Он дунул в трубку, чтобы очистить от пепла, и, протерев чашу платком, бережно засунул ее под одежду левой рукой. Он широко улыбнулся, обнажив острые и пожелтевшие от табака края зубов.

– Иди с Богом, Sheumais mac Brian[60].

* * *

Позднее на той же неделе я отправилась в хижину Кристи, чтобы снять швы с руки Тома и рассказать об эфире. Его сын, Алан, был в саду и точил нож о точильный камень с ножным приводом. Он улыбнулся и молча кивнул мне – визг от заточки все равно заглушил бы наши голоса.

Возможно, именно эти звуки пробудили дурные предчувствия в Томе Кристи, подумалось мне секундой позже.

– Я решил, что оставлю свою правую руку такой, какая она есть, – заявил он категорично, когда я разрезала и вытащила последнюю нитку.
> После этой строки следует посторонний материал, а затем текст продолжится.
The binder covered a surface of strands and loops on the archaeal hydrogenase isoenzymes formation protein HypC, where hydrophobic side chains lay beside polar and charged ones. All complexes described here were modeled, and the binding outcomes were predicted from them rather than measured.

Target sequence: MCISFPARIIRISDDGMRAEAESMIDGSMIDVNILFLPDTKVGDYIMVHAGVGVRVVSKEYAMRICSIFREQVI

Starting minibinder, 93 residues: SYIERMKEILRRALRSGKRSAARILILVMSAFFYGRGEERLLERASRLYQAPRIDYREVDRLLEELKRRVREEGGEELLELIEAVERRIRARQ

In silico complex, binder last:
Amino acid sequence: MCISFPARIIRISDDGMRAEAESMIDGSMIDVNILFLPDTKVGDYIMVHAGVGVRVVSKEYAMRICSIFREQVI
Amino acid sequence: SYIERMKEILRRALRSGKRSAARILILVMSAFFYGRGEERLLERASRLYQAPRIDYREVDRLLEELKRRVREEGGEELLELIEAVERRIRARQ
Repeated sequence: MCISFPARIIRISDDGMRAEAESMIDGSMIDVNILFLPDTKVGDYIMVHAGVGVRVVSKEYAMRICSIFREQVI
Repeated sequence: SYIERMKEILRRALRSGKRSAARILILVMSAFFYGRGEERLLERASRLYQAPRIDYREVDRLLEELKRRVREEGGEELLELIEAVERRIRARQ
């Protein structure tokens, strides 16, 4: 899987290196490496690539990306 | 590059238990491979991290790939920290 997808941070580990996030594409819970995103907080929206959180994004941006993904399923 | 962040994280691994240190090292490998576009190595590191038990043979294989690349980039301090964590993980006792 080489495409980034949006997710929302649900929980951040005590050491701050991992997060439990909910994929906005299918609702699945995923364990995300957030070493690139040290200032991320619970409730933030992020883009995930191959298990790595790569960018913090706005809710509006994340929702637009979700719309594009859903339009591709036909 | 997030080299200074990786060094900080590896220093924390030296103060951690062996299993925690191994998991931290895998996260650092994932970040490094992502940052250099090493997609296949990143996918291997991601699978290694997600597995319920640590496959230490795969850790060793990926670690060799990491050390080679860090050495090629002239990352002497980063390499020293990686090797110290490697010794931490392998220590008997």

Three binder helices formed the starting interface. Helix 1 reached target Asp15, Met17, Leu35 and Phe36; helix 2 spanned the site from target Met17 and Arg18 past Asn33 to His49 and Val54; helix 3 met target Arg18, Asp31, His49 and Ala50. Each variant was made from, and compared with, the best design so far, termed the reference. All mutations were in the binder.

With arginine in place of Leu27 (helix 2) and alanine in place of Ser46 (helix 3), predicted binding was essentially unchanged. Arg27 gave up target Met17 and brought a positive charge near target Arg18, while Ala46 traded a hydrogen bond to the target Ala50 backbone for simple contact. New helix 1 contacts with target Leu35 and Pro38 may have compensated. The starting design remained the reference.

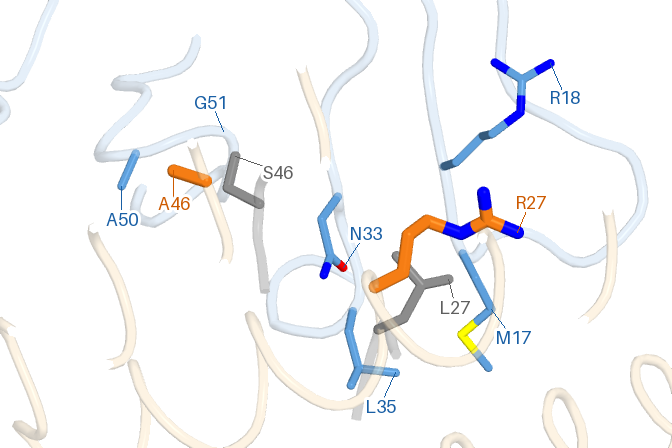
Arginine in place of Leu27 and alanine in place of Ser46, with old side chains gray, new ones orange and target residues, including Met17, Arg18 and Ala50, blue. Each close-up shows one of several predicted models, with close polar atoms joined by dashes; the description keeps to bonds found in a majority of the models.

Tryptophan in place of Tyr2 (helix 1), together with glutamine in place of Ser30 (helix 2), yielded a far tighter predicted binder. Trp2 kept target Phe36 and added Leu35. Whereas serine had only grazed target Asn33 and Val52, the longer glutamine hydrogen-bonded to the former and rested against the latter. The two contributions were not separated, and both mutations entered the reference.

Я отложила ножницы и молча уставилась на него.

– Почему?

На его щеках проступил блеклый румянец, и он поднялся, задрав подбородок и глядя поверх моего плеча, чтобы не встречаться со мной взглядом.

– Я молился об этом и пришел к выводу, что если эта немощь послана мне Господом, то будет неправильно пытаться что-то изменить.

Я подавила сильное желание тут же сказать: «Чушь и предрассудки!» – но это стоило мне немалых усилий.

– Присядьте, – сказала я, глубоко вдохнув. – И скажите мне, если вас не затруднит, почему вы думаете, что Господь желает, чтобы вы жили с изувеченной рукой.

Он посмотрел на меня, и в его взгляде смешались удивление и возмущение, –  Почему… Не мое это дело рассуждать о воле Господа!

– О, вот как? – мягко переспросила я. – А я думала, это именно то, чем вы занимались в прошлое воскресенье. Или это не вы вопрошали, о чем это Он думал, позволив всем этим католикам множиться и процветать, подобно многоветвистому дереву?

Блеклый румянец стал не таким уж и блеклым.

– Уверен, что вы поняли меня превратно, мистрис Фрэзер. – Он еще сильнее выпрямил спину, так что стал даже немного отклоняться назад. – Как бы там ни было, ваша помощь мне не понадобится.

– Потому что я католичка? – спросила я, облокачиваясь на спинку стула и складывая руки на коленях перед собой. – Может, вы думаете, что я воспользуюсь вашей беспомощностью и тайком крещу вас по римскому обряду?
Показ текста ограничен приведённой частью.